I don't know what people assume on what the microcode can or cannot do, but this is obviously not an argument to say that microcode updates are acceptable.
Considering that the CPU already has older, buggier microcode burned into mask ROM, I consider the updates acceptable.
Whether the chip that can execute microcode already has any microcode or not makes no difference, the only question is whether the computer is usable at all without microcode updates or not. Your answer is that it is not and let's assume now that your answer is reasonable.
That the computer is unusable without the microcode updates is a perfectly meaningful argument. However, it would be more honest to admit openly that this is the only argument, all the rest is just creating confusion and that is a disservice to people interested in free software.
You are aguing that the FSF is hiding that some proprietary things are problematic, so that no one will try to reverse engineer them, but this is exactly what you are doing here with microcode.
"I don't know what people assume on what the microcode can or cannot do, but this is obviously not an argument to say that microcode updates are acceptable."
Right. Free software is based in ethics and morality, not in any technical thing, so the first step is determining whether they're acceptable from a free software point of view is throwing such arguments out because they're not relevant and can't affect the validity of an argument not based on them.
"The libreboot build system now enables microcode updates by default."

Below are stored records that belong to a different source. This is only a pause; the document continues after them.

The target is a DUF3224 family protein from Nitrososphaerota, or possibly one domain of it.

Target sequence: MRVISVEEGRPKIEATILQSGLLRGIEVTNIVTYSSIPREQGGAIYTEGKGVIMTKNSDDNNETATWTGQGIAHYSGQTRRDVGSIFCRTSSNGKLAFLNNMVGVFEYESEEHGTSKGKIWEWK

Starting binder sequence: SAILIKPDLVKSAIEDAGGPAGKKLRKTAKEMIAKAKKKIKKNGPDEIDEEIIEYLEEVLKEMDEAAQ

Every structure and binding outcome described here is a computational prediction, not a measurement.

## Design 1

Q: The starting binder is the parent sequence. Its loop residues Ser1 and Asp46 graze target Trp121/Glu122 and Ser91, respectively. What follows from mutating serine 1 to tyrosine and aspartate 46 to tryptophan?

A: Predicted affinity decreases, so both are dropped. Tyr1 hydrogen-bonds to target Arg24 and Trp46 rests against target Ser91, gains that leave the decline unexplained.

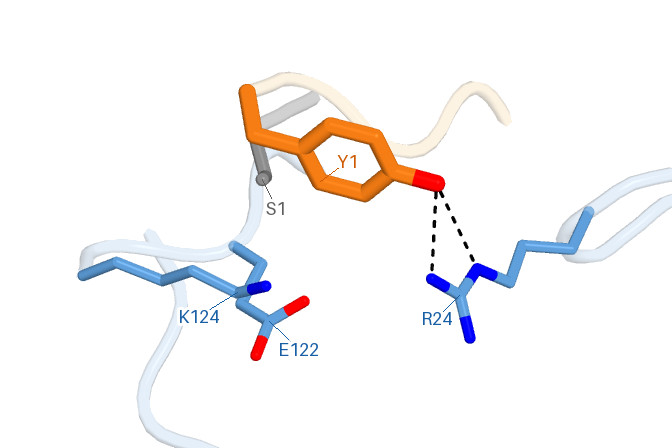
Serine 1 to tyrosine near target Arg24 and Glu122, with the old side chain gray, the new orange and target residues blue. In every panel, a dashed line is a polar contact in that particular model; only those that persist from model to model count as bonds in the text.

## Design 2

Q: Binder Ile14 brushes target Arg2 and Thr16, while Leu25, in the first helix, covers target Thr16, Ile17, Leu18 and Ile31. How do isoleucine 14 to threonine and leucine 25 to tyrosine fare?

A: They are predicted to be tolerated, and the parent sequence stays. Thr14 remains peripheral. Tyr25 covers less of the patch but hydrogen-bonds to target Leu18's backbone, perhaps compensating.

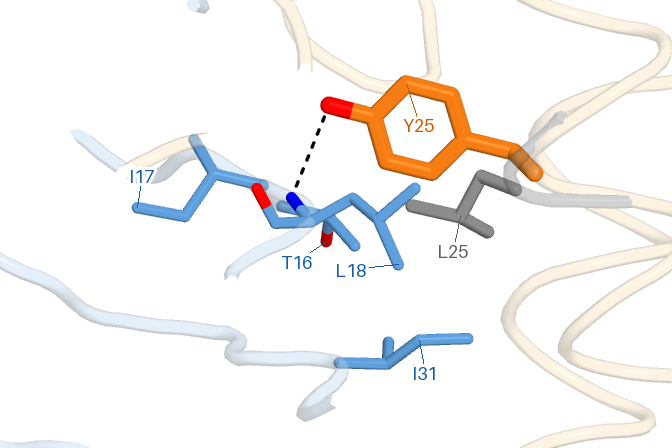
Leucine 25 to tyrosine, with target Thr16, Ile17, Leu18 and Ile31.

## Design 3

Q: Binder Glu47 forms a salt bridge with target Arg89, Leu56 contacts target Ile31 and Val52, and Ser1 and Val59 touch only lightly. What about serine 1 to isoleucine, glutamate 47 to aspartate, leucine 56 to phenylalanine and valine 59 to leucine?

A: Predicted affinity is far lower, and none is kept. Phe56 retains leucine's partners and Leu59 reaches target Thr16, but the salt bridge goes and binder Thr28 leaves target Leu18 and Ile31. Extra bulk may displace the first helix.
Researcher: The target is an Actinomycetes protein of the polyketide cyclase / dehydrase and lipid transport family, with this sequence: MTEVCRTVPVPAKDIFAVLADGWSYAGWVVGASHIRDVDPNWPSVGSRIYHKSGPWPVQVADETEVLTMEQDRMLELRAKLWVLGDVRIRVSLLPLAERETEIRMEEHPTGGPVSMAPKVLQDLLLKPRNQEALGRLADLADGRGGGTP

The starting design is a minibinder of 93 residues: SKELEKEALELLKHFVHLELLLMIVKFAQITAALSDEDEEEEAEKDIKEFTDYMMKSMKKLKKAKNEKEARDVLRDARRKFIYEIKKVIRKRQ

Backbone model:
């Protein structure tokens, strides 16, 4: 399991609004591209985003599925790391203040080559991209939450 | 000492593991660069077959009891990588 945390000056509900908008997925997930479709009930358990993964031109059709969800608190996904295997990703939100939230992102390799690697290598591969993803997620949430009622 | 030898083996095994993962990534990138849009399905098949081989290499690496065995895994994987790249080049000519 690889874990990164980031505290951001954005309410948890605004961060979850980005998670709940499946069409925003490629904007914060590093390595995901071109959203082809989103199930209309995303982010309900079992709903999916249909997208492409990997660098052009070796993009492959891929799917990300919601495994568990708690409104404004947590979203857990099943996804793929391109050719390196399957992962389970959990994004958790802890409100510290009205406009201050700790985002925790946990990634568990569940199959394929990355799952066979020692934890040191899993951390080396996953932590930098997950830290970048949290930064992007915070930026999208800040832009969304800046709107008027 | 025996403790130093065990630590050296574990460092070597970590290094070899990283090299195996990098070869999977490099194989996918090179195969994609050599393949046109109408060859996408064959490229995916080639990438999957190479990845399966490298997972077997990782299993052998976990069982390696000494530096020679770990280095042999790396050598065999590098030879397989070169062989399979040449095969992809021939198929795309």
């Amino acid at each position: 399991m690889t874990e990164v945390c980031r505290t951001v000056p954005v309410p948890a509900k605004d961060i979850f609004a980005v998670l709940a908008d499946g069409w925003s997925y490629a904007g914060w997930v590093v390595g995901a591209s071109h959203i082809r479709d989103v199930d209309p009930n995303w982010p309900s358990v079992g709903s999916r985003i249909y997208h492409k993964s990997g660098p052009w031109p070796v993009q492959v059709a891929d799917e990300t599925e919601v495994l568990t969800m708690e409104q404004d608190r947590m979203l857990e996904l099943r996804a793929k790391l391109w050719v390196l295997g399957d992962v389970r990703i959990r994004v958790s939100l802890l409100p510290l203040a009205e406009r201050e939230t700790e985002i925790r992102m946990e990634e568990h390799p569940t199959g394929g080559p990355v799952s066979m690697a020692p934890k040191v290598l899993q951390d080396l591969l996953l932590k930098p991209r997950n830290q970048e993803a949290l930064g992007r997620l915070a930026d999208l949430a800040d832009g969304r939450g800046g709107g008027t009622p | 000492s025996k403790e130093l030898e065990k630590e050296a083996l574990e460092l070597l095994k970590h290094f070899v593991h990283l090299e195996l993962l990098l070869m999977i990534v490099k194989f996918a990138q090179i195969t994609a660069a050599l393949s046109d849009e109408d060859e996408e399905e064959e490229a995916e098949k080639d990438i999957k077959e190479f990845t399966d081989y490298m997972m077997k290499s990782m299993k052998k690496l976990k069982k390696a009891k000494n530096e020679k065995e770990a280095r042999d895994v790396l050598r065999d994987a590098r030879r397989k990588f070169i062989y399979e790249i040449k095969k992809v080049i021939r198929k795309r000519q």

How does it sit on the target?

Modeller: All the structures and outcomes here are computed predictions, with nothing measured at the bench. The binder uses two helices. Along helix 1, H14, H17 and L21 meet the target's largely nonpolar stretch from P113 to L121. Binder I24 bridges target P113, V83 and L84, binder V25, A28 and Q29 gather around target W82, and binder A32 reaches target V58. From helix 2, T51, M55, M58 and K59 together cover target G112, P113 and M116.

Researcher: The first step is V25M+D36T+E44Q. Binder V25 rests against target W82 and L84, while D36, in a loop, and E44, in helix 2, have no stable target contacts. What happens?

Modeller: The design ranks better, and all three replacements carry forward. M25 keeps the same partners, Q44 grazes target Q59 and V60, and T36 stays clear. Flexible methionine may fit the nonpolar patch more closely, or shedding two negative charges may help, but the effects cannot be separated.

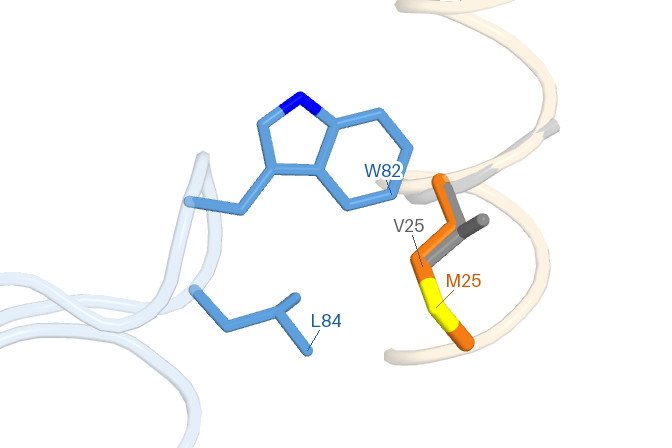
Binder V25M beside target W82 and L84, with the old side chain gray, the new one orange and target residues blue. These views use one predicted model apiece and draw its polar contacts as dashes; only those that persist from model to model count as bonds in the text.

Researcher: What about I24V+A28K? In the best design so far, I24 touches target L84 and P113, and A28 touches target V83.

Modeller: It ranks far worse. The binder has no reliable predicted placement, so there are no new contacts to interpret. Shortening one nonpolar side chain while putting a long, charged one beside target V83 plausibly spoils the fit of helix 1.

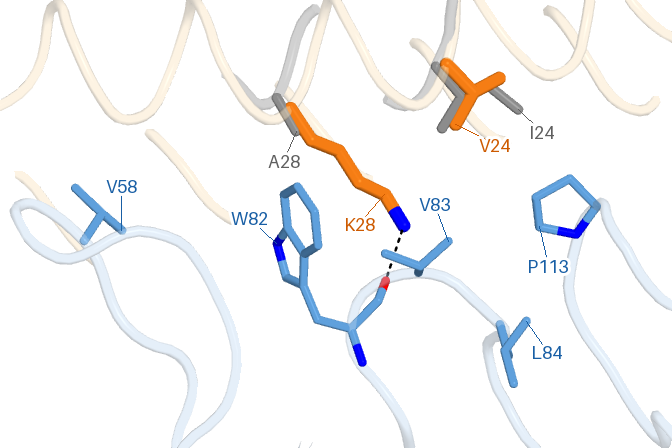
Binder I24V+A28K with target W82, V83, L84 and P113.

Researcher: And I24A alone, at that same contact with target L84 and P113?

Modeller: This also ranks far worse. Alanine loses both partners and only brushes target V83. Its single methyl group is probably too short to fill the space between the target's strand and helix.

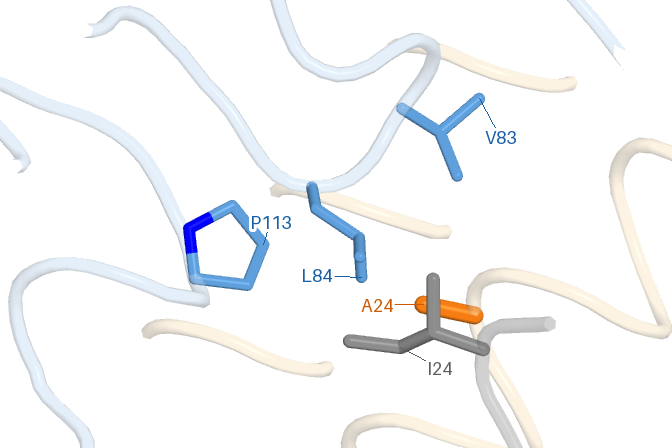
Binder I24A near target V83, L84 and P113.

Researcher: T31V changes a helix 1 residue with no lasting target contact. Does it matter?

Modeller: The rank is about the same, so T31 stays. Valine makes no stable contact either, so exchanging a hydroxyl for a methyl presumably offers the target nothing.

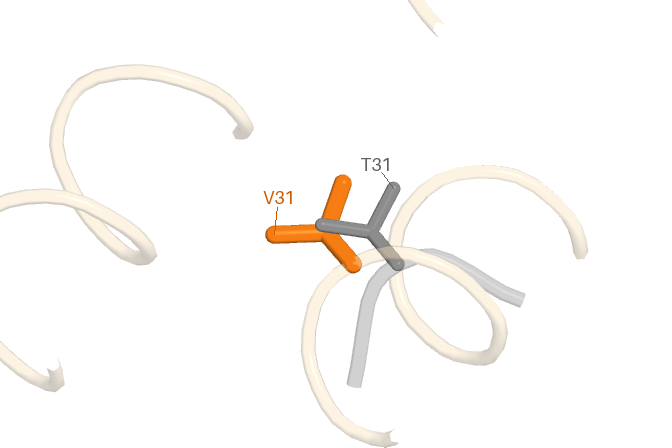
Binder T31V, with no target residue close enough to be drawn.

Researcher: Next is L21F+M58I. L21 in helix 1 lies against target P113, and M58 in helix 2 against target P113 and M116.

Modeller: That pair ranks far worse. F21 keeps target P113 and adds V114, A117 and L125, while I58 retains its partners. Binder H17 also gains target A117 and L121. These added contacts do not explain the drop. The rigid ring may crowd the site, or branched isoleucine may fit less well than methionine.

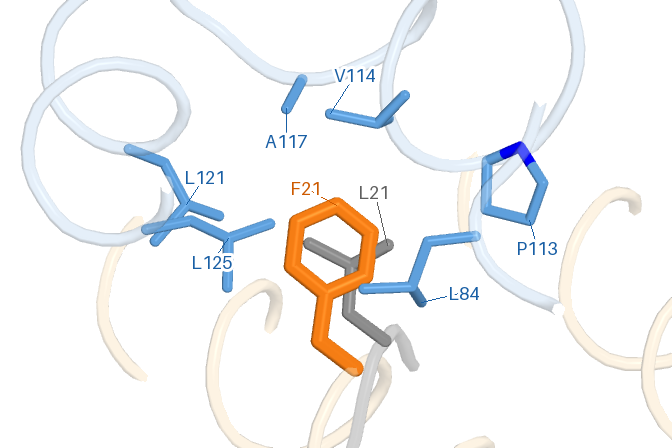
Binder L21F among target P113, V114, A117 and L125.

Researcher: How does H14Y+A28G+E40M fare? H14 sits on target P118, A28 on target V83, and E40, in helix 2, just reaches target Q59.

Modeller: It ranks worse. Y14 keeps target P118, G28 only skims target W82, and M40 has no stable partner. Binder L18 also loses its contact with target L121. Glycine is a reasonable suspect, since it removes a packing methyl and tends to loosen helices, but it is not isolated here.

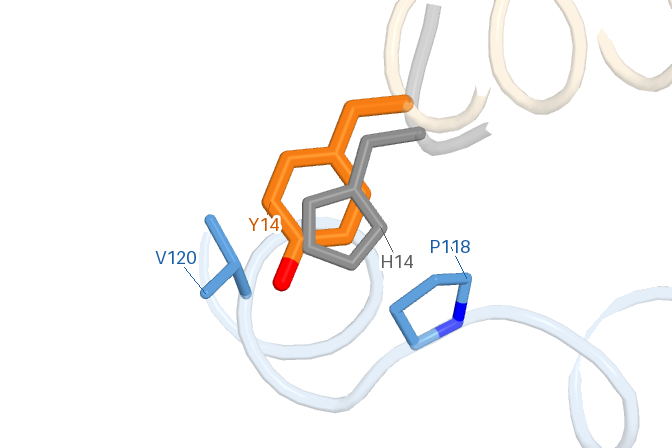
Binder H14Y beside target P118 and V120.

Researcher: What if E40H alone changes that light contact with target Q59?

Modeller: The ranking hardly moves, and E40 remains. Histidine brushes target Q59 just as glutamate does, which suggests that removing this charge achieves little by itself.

"The Debian way is ideal. The Debian GNU+Linux distribution is entirely libre by default, and they include extra firmware if needed, which they have in a separate repository containing it. If you only want firmware, it is trivial to get installer images with it included, or add that to your installed system. They tell you how to do it, which means that they are helping people to get some freedom rather than none. This is an inherently pragmatic way to do things, and it’s now how Libreboot does it."
https://libreboot.org/news/policy.html
This is no longer true for Debian by the way. Why is Libreboot even shipping non-free microcode by default, or at all, if it's available as a package in distros and seemingly not "ideal"?
The reasons why are written in the policy. See:
https://libreboot.org/news/policy.html#more-detailed-insight-about-microcode
While it's true that updating the microcode from the OS kernel (e.g. linux or bsd) is possible, it would be irresponsible to avoid doing so at the boot firmware.
For example, random issues with memory during init might even cause a system not to boot at all. Coreboot pulls down updates from Intel's public Git repository, so it's not like these files are special, they're the same files that everyone use.
There are cases where writing to certain registers (during boot) causes buggy behaviour without first loading the microcode, in such a way that loading afterwards makes little difference. So you could end up in a situation where loading it in coreboot is the only way to guarantee reliability. For example, look at this patch:
This patch *re-introduces* a bug in coreboot, to fix rebooting when microcode is absent. It's a bad patch. If you were to not load microcode in coreboot, without this mitigation, and then apply it from linux, your system still would not reboot, and applying this mitigation re-introduces old buggy behaviour in coreboot.
If you need to have them anyway, it's better to do it early on in the boot process.
So to answer your question directly: it's simply the right thing to do, for the user, to ensure that their CPU behaves *correctly* per specifications, and what the Linux kernel expects. Non-standard, unpredictable behaviour is inevitable, without these updates.
Remember that the microcode is present regardless, burned into mask ROM inside the CPU, so excluding the updates just means using a buggier version. It makes zero different to user freedom, whether these updates are included or not.